İki adayın TV kapışması
Seçimlerin en etkili aktivitesi Yıldırım ile İmamoğlu'nun ortak TV yayınına çıkması olacak. 16 Haziran yayını sonrasında bir haftalık kampanya süreci de bunun değerlendirmesi ile geçer.
İstanbul seçmeni, başa baş yarışan iki adayın vizyonunu, vaatlerini, projelerini ve kişiliğini karşılaştıracak.
Sandık başı aday algısını önemli ölçüde bu yayın belirleyecek.
Uzun süredir ara verilen "ortak yayında kozlarını paylaşma" uygulaması yeni sistemin ve ittifak olgusunun yansıması. Bundan sonra siyasetçilerin bu tür ortak yayın baskısını daha derin hissetmesi kuvvetle muhtemel.
Kampanyanın son on iki günü adayların kişiliği ve vaatleri üzerindeki tartışmalarla gidecek.

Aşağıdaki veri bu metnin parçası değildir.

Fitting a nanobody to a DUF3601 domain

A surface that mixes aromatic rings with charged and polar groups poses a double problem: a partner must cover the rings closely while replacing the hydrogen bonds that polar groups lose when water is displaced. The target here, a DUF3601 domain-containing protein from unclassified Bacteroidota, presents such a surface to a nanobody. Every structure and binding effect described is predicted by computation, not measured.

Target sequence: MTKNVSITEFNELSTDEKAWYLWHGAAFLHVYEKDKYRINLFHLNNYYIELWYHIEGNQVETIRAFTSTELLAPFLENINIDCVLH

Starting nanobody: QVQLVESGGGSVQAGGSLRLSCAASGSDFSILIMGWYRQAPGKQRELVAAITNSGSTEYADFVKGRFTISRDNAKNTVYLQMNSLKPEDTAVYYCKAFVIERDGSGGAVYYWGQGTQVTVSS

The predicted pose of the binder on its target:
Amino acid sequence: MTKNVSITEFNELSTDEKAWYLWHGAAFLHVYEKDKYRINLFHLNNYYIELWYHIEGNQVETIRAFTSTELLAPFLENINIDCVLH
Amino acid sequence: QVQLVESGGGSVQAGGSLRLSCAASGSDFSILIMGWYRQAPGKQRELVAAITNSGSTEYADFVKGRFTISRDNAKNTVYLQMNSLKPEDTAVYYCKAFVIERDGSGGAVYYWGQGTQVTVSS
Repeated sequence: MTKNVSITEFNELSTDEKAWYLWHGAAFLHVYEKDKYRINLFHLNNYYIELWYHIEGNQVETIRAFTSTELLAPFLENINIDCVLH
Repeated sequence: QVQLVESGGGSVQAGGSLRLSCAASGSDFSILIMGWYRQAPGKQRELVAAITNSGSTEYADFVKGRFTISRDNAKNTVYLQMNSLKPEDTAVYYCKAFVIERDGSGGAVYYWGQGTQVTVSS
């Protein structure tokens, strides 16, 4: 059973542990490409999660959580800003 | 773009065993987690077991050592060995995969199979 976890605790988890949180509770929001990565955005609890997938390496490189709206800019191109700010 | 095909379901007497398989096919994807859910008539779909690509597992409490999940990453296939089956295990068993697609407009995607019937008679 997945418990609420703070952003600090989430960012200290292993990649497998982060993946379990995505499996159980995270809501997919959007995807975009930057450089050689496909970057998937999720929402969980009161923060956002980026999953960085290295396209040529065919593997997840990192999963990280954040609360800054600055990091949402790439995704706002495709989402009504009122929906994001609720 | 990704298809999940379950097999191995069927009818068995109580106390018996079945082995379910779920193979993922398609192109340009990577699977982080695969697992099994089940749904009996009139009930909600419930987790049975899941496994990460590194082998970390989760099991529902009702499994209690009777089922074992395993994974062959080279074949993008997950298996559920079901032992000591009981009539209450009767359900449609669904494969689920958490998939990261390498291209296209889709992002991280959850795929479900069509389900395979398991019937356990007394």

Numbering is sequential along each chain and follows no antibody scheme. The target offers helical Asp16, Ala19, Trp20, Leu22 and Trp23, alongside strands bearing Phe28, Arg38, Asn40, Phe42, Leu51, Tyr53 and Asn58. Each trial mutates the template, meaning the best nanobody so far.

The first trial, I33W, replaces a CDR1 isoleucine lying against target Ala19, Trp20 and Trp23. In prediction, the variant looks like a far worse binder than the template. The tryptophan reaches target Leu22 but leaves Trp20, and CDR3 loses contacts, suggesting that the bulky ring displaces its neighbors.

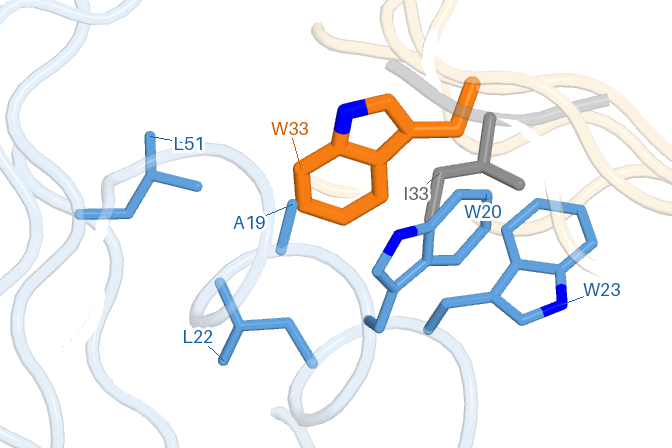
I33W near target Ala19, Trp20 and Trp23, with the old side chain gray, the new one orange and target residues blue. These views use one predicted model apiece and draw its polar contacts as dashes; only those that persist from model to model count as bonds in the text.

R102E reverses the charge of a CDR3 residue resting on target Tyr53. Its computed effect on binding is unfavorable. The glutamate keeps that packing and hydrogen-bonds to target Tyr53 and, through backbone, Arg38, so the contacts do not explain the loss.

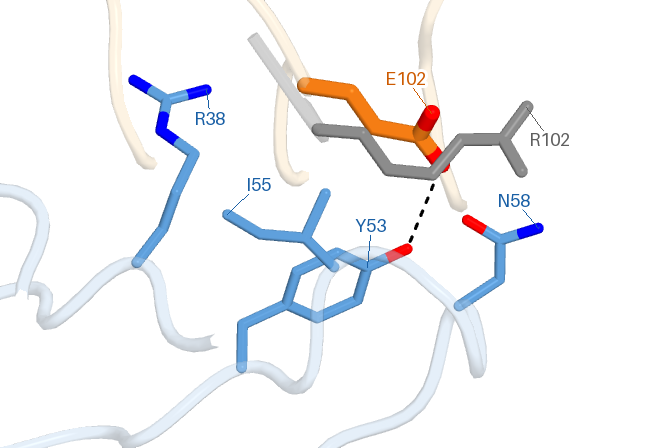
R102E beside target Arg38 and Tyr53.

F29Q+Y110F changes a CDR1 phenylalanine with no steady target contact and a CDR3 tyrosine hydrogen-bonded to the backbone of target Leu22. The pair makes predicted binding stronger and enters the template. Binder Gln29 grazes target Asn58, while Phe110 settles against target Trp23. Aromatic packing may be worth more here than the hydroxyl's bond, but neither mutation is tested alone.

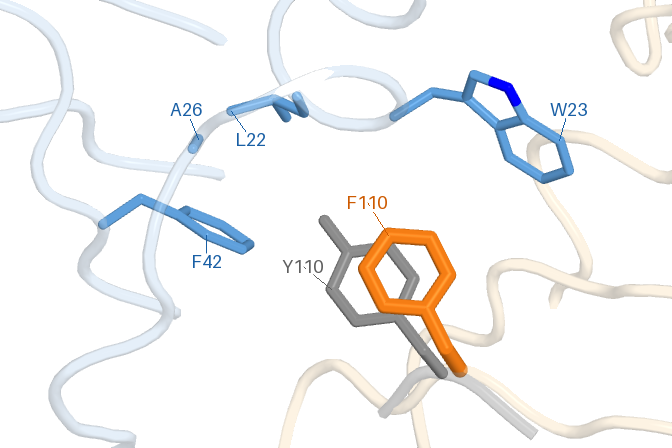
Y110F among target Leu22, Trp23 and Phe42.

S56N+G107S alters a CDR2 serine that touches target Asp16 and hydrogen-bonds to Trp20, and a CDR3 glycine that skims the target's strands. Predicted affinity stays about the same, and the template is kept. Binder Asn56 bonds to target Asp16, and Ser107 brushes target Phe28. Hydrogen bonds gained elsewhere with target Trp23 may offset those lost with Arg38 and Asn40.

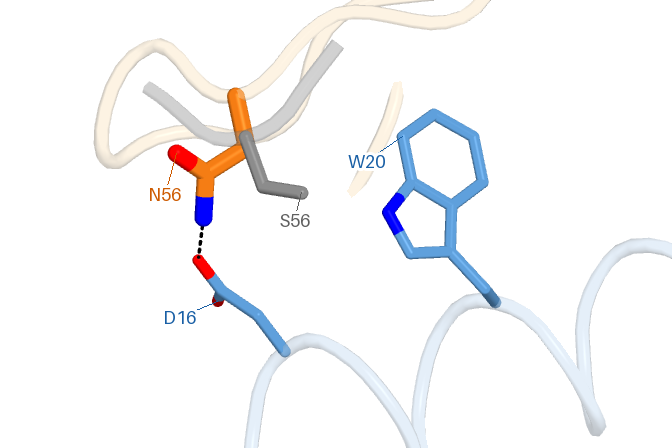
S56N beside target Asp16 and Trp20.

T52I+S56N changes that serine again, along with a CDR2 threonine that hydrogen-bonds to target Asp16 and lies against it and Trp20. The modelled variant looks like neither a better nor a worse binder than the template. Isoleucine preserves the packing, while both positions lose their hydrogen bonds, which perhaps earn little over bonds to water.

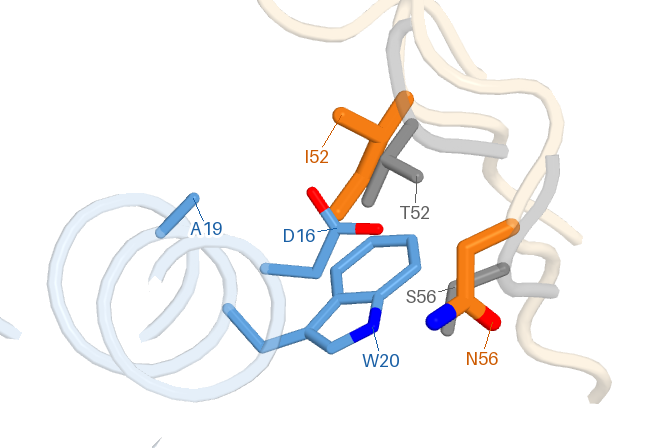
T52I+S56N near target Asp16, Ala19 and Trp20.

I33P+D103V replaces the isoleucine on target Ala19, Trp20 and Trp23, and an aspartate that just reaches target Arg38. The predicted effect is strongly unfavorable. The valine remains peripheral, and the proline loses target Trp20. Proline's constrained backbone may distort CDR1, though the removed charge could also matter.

Adayların "kişiliği" değerlendirmesinde Yıldırım öne geçerken, CHP adayı savunmada.
İmamoğlu, 31 Mart kampanyasındaki kendi iddiasından vuruldu.

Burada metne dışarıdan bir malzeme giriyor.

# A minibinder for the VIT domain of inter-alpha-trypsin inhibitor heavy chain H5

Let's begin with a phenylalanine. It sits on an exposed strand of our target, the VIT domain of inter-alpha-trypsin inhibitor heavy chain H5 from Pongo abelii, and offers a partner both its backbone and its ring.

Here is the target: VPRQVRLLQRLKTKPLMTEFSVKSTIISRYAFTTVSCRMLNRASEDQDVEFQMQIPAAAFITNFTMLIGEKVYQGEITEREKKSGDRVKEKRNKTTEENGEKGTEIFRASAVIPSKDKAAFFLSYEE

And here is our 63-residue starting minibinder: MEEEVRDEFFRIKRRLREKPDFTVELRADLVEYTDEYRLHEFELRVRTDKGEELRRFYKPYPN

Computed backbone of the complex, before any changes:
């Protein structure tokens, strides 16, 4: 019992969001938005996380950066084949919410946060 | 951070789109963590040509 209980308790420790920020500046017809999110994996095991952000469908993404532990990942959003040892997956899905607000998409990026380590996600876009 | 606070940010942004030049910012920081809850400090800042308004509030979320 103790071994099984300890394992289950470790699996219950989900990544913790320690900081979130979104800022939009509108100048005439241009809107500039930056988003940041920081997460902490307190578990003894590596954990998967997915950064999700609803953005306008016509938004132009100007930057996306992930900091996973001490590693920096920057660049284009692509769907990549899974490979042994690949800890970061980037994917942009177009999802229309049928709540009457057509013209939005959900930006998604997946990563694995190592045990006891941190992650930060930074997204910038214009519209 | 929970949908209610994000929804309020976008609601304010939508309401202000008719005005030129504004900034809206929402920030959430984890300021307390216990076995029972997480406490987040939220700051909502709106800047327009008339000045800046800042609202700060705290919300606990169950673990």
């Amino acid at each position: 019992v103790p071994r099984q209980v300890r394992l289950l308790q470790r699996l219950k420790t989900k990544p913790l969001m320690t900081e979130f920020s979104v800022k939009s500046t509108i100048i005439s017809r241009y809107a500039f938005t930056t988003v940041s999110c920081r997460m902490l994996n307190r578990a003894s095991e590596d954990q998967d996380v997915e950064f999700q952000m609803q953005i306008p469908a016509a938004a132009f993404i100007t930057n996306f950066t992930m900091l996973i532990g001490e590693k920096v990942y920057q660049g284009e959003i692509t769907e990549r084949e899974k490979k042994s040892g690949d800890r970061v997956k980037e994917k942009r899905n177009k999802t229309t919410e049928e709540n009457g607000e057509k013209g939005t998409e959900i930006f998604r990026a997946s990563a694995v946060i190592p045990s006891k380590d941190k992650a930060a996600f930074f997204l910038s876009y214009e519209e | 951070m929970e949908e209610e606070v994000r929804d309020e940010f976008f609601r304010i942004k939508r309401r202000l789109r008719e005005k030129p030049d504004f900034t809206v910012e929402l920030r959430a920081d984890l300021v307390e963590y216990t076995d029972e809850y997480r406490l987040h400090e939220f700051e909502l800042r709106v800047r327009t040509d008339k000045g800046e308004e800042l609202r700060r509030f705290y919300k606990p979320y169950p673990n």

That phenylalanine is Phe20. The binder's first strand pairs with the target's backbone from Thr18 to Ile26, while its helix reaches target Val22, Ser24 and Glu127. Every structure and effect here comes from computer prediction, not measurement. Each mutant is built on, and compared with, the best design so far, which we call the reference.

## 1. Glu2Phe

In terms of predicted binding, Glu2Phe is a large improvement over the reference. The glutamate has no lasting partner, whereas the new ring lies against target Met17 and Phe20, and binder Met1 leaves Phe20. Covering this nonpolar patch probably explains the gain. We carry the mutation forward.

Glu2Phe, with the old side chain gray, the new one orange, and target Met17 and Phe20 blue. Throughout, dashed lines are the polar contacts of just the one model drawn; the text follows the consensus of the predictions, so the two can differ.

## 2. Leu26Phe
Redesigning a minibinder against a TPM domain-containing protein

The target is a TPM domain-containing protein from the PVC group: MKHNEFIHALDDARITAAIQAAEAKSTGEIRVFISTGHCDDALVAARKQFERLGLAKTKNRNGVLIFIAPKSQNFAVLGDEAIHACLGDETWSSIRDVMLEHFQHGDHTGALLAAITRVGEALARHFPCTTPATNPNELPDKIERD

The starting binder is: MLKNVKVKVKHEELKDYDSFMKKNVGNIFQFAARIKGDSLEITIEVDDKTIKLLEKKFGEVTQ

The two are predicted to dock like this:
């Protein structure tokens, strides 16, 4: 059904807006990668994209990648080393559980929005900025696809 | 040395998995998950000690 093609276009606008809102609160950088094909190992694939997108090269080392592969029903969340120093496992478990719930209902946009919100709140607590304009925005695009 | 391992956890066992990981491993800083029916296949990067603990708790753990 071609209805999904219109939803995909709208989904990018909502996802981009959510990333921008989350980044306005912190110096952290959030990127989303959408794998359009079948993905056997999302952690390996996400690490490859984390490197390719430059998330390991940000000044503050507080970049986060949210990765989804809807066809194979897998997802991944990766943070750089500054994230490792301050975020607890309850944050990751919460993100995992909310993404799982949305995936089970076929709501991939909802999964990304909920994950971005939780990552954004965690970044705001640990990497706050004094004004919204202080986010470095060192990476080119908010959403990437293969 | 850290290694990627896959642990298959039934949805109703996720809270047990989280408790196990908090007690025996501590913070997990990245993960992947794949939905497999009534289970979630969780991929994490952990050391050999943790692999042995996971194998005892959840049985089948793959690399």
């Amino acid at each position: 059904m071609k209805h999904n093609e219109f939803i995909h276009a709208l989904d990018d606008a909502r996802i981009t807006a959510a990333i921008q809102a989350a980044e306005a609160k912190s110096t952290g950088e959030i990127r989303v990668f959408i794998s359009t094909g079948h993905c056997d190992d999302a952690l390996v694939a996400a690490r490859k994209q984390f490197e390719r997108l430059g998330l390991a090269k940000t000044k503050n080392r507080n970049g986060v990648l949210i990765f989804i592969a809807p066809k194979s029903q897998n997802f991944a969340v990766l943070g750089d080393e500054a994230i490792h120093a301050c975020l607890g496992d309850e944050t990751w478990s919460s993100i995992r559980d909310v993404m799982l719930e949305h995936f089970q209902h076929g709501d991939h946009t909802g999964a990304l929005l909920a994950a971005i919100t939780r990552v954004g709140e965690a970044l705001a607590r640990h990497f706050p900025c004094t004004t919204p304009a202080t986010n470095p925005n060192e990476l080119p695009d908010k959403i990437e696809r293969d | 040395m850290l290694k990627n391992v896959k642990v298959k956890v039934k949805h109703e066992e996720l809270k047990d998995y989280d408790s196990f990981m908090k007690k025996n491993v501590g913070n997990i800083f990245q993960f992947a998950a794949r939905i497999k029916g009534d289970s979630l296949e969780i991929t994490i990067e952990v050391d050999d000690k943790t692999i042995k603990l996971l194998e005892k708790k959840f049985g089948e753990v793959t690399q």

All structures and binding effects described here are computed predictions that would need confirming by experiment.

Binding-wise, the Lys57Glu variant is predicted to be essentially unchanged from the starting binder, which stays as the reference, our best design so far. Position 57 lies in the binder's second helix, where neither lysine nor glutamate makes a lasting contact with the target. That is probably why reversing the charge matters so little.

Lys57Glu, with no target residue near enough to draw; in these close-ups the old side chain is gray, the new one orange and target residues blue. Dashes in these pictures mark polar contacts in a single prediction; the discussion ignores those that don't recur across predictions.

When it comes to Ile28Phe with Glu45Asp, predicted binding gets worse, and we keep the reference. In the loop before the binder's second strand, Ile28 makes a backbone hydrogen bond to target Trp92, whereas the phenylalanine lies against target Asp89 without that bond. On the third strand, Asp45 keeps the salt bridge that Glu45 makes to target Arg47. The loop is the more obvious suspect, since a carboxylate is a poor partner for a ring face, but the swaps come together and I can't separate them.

Seçmeni kucaklayan, radikal sevgi sahibi bir kişiliğe sahip olmadığı Ordu Valisi'ne hakaretiyle belli oldu.
CHP adayı, gizlediği öfkesini nasıl açık ettiğini kamuoyuna anlatamıyor.
Olan oldu...
Özenle kurgulanan "İstanbul'u kucaklayacak büyükşehir başkan adayı" algısı ciddi yara aldı. CHP adayı, "sahici olmama" eleştirisi yapanlara çok kullanışlı bir malzeme verdi.